- **PROVIDED ENTRIES**
◇ ◇ ◇ ◇ ◇ ◇ ◇
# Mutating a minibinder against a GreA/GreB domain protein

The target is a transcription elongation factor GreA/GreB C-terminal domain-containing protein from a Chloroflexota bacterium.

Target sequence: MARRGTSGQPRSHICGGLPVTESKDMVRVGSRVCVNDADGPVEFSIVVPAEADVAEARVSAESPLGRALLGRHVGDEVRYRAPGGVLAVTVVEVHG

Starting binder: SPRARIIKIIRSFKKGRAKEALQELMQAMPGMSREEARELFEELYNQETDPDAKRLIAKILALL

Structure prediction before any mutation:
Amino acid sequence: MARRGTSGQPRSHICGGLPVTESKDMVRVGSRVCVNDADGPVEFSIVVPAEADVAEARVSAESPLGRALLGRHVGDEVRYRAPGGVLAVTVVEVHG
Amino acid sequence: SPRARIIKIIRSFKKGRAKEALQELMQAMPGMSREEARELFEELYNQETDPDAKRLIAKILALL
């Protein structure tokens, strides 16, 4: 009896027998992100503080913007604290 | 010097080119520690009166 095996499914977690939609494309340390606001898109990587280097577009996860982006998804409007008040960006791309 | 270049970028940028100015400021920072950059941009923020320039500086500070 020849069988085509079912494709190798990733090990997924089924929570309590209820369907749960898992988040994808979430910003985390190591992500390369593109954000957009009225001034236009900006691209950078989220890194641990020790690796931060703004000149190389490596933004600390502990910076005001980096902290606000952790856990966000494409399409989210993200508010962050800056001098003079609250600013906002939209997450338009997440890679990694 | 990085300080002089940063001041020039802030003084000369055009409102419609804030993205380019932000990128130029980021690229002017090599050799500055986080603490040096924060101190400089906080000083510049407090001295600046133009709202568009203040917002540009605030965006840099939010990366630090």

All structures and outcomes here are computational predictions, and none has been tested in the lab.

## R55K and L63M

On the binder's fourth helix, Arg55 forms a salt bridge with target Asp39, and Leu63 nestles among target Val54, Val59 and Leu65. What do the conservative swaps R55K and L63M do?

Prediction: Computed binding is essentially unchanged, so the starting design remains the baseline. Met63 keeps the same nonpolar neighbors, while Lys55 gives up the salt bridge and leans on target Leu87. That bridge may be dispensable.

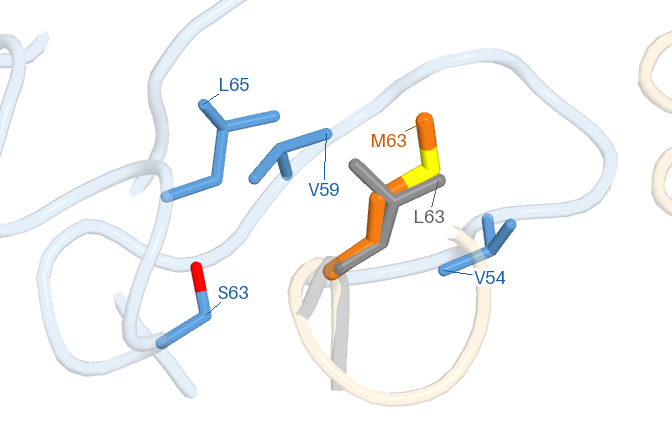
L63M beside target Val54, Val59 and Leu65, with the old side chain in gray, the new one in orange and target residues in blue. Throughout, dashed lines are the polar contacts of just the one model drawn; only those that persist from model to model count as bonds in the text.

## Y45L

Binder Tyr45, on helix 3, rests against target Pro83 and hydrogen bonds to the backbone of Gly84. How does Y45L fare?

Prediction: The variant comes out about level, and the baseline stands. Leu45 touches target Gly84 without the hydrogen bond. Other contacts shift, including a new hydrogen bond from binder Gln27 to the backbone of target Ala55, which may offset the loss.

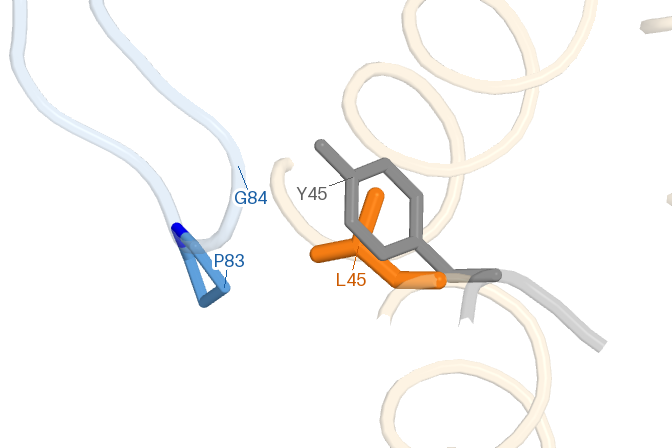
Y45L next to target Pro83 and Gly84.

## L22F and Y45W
◇ ◇ ◇ ◇ ◇ ◇ ◇
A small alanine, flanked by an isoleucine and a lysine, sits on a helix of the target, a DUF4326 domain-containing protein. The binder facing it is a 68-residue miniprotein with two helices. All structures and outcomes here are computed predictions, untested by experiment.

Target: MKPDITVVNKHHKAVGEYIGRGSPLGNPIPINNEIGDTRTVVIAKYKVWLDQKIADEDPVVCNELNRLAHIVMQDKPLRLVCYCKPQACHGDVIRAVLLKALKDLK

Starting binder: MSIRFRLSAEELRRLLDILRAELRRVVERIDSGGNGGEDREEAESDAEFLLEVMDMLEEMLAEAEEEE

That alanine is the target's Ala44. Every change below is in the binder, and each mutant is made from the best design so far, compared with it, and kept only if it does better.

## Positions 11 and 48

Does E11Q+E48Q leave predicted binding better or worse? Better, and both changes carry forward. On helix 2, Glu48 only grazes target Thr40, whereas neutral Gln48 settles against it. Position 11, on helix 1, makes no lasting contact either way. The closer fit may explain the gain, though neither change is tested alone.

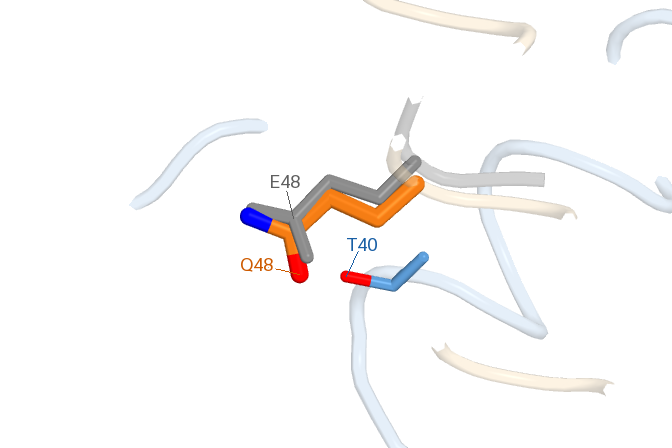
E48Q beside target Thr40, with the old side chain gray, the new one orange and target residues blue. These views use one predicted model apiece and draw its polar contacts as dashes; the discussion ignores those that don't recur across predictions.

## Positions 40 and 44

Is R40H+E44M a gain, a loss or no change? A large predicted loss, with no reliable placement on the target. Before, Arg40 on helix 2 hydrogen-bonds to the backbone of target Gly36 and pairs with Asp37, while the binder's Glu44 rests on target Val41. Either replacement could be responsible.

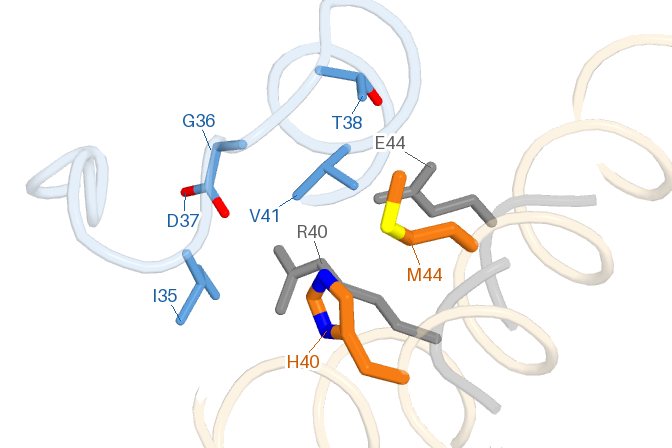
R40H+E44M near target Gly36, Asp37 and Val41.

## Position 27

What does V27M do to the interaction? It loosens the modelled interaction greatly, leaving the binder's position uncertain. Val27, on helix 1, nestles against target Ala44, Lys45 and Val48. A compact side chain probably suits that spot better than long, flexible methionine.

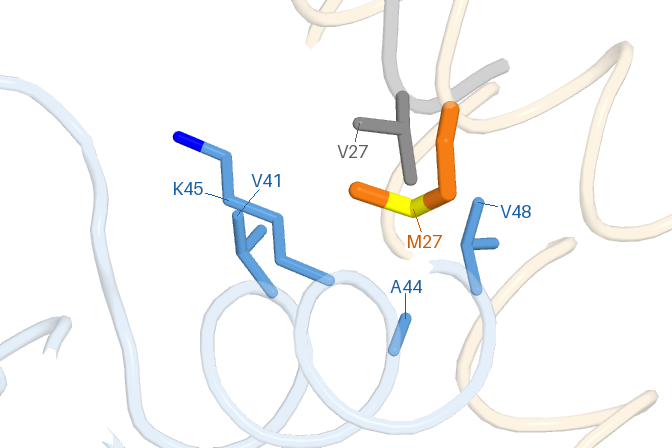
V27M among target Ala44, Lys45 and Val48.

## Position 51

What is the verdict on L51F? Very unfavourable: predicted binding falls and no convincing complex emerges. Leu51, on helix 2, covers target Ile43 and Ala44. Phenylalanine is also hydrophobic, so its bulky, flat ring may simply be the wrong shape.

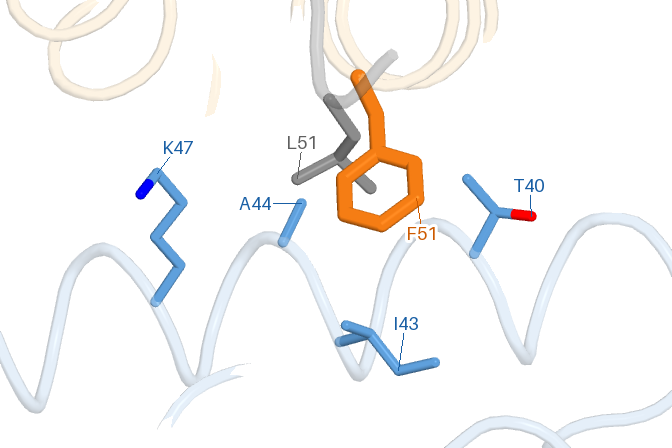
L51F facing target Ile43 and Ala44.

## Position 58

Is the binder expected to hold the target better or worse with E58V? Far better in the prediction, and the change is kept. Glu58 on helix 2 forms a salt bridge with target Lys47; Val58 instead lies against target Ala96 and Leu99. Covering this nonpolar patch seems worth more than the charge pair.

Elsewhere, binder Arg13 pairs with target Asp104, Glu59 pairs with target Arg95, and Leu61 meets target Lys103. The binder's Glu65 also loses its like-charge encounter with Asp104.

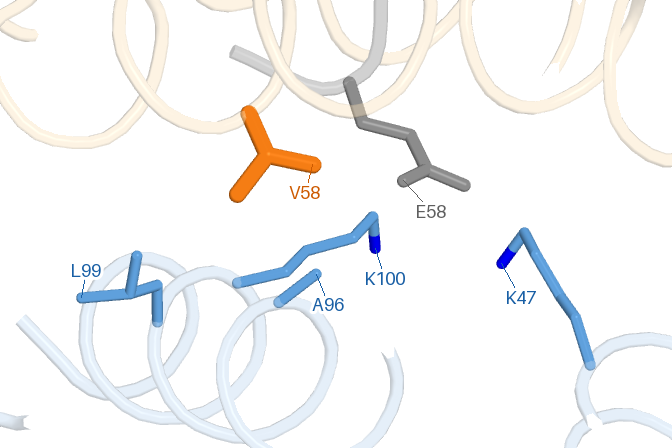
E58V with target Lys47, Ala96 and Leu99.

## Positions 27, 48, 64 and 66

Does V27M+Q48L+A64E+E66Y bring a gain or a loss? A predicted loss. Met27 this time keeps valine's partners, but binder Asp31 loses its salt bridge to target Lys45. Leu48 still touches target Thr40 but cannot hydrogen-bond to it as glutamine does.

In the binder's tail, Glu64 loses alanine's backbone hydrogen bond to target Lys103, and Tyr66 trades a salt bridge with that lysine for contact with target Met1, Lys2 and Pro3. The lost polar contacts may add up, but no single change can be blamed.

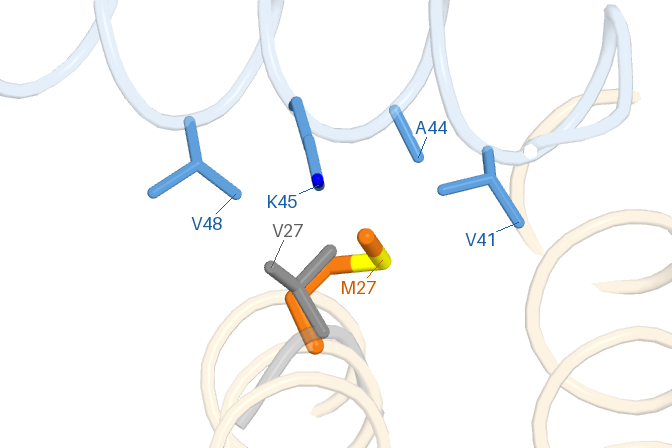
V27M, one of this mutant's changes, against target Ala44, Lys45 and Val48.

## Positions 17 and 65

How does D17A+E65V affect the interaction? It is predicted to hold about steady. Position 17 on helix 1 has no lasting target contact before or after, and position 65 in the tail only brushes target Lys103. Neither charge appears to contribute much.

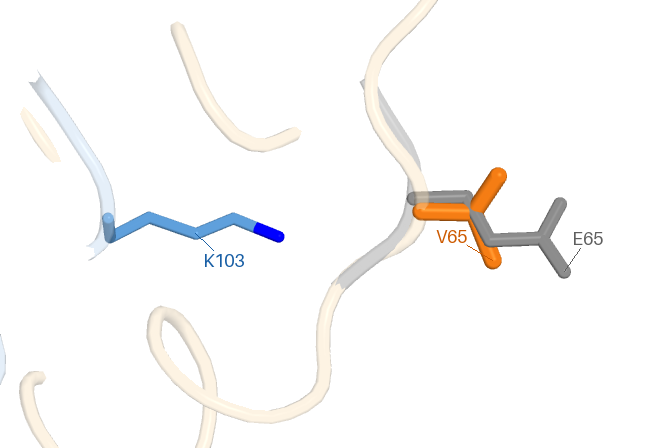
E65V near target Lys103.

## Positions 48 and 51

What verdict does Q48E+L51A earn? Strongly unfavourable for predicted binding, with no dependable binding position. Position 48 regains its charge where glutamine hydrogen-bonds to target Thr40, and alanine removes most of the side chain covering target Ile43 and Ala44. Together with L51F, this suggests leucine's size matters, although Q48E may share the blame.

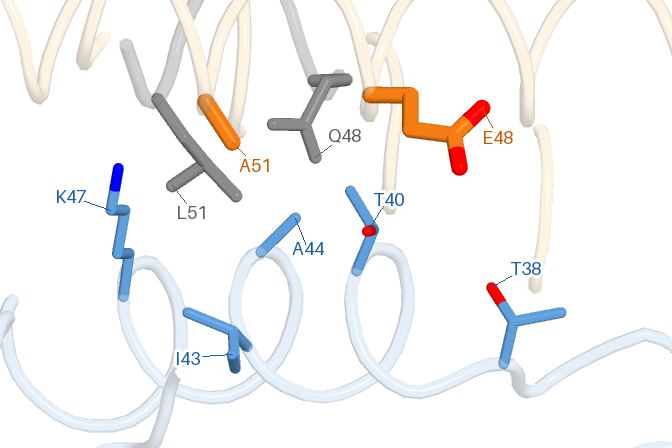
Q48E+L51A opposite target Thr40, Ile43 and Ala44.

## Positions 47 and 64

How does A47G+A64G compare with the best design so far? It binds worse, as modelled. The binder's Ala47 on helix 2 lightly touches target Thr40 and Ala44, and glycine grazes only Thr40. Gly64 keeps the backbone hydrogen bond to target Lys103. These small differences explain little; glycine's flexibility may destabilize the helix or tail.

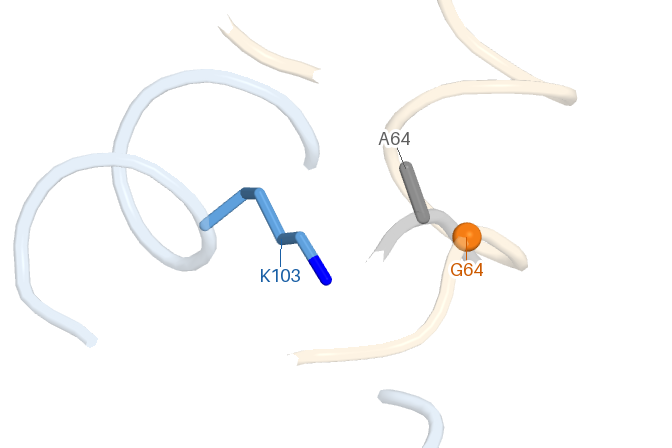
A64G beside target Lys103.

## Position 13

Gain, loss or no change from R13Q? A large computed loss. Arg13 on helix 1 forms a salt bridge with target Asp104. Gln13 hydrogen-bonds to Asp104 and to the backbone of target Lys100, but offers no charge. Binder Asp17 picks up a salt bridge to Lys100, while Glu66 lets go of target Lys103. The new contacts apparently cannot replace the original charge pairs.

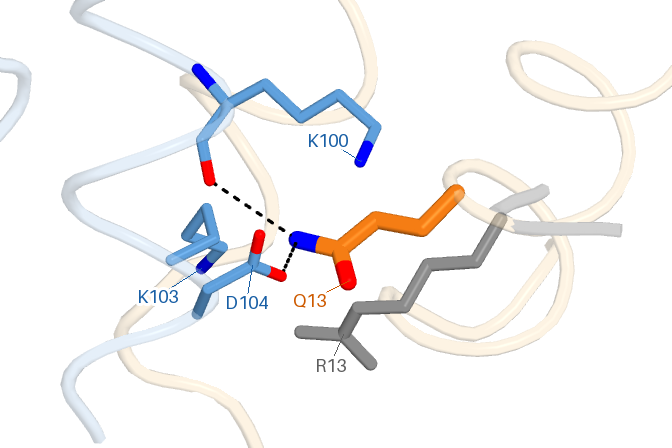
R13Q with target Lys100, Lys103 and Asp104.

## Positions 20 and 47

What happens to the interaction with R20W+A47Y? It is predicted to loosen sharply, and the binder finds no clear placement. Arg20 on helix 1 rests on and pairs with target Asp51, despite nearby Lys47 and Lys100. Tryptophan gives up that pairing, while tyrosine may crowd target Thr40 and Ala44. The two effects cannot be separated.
◇ ◇ ◇ ◇ ◇ ◇ ◇
- **EXERCISE INSTRUCTIONS**
Filter the records above down to the lines containing "Amino".

- **TASK SOLUTION**
Amino acid sequence: MARRGTSGQPRSHICGGLPVTESKDMVRVGSRVCVNDADGPVEFSIVVPAEADVAEARVSAESPLGRALLGRHVGDEVRYRAPGGVLAVTVVEVHG
Amino acid sequence: SPRARIIKIIRSFKKGRAKEALQELMQAMPGMSREEARELFEELYNQETDPDAKRLIAKILALL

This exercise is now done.